» What is needed: Check each line of the entries for "complex" and report the ones that have it.

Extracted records
· · ·

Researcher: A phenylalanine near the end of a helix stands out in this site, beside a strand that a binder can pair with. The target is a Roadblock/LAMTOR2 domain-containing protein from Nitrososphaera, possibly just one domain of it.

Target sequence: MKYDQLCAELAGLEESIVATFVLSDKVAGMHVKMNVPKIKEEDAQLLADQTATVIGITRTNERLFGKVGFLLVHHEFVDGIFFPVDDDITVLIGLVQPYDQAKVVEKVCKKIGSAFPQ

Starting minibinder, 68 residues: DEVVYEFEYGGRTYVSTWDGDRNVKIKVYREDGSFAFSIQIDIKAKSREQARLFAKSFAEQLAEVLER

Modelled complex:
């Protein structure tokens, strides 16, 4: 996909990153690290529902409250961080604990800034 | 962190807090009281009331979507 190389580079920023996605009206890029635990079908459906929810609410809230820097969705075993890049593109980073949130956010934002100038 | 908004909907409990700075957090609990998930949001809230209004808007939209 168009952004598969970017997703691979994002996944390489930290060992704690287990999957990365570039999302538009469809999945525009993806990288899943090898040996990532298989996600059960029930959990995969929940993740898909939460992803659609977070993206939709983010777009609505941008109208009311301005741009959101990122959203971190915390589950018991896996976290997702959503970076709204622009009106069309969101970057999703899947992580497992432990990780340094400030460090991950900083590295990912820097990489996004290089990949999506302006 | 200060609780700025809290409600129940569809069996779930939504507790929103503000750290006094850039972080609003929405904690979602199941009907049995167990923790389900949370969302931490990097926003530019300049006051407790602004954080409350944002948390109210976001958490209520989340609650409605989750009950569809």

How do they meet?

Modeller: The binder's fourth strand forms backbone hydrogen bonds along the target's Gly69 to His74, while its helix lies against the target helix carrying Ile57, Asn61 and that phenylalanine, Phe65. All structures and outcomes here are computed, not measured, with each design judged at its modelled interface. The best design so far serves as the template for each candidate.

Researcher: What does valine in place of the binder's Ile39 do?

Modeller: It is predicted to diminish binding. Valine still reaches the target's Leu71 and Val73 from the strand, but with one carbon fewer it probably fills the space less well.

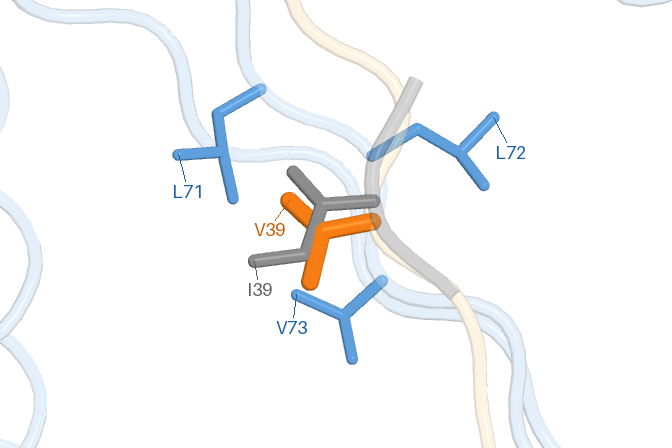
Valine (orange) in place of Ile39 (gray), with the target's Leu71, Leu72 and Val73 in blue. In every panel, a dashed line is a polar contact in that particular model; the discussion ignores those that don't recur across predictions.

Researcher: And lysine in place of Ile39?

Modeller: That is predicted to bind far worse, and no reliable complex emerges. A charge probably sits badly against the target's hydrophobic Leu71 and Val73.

· · ·

» Solution for this exercise:
Modelled complex:
Modeller: That is predicted to bind far worse, and no reliable complex emerges. A charge probably sits badly against the target's hydrophobic Leu71 and Val73.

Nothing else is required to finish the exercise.